* _DIRECTIONS FOR THIS TASK_: Work out how many lines of the data contain "acid" and reply with that number alone.

(Data excerpts)
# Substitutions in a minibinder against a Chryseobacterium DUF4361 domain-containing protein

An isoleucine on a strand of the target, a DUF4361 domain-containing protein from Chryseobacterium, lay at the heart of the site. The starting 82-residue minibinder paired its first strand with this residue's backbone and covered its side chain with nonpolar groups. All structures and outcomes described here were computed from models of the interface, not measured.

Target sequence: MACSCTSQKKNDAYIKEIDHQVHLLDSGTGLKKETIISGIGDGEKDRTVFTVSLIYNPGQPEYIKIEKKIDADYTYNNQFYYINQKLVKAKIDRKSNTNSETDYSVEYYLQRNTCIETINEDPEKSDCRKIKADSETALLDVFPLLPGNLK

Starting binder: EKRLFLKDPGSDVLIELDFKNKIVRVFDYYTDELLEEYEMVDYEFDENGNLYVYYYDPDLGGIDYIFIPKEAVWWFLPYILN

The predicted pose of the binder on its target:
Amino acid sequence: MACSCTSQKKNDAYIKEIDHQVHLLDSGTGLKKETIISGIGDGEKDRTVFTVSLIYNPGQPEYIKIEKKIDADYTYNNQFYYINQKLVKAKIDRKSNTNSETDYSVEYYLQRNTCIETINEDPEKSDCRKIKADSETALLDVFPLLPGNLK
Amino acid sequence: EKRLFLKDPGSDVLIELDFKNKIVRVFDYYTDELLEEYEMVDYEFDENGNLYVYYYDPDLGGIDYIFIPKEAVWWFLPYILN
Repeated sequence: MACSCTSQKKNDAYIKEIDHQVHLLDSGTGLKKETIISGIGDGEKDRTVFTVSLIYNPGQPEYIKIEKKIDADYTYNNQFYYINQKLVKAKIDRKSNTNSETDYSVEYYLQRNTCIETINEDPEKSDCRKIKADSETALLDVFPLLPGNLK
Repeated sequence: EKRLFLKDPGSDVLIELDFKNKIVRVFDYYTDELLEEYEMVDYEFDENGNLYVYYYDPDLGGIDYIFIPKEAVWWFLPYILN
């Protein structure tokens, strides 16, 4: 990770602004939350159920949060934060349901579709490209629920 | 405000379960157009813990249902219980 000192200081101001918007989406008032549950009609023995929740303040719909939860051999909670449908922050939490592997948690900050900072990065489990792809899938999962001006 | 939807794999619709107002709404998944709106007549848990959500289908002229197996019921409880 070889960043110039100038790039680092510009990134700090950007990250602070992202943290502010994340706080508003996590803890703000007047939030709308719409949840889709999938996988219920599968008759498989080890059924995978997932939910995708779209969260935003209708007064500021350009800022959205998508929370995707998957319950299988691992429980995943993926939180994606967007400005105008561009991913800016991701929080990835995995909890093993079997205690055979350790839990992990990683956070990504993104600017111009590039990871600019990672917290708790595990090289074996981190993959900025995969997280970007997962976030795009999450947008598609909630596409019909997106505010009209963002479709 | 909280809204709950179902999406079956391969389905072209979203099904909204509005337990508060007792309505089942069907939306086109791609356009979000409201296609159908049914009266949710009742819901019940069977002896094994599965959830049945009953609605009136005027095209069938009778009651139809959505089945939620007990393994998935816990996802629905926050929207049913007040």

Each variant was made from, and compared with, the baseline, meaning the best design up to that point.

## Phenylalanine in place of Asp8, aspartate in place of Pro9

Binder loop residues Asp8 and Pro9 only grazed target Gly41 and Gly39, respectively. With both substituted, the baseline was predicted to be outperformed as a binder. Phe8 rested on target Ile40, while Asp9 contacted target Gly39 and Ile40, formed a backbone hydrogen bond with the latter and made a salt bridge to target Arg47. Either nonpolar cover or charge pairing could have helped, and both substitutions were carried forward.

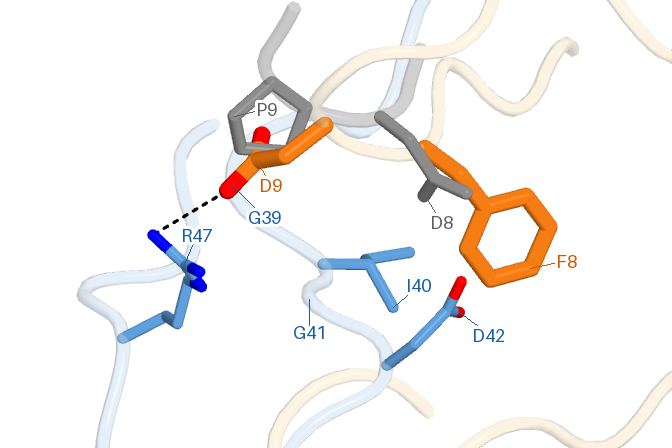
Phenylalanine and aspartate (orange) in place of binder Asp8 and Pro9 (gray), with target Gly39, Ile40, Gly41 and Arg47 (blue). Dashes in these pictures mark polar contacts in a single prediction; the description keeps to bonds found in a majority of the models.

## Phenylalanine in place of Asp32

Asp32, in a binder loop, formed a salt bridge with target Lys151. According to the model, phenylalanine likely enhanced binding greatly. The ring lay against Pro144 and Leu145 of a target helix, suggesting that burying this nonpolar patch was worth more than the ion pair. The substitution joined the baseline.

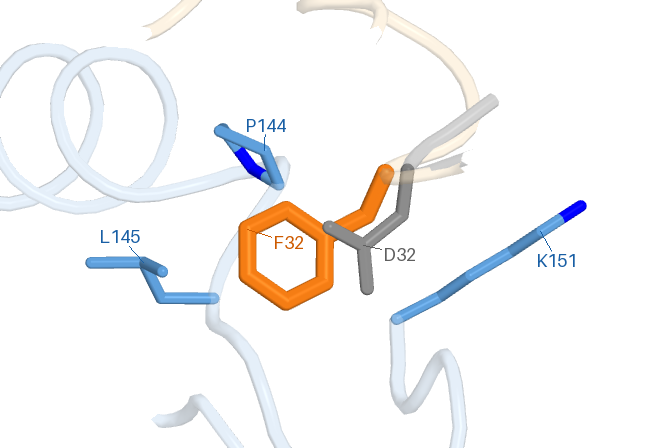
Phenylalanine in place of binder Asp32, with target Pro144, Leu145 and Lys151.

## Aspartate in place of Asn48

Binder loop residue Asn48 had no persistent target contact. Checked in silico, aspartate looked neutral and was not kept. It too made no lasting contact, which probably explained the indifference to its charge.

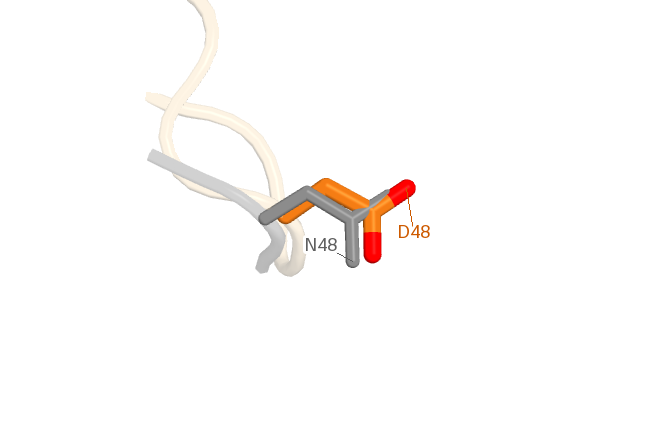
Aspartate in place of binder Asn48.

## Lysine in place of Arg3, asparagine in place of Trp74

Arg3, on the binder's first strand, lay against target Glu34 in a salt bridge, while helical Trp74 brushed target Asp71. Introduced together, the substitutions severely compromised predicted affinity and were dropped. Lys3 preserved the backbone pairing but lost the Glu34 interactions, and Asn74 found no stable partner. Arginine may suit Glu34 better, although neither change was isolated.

* _OUTPUT_: 2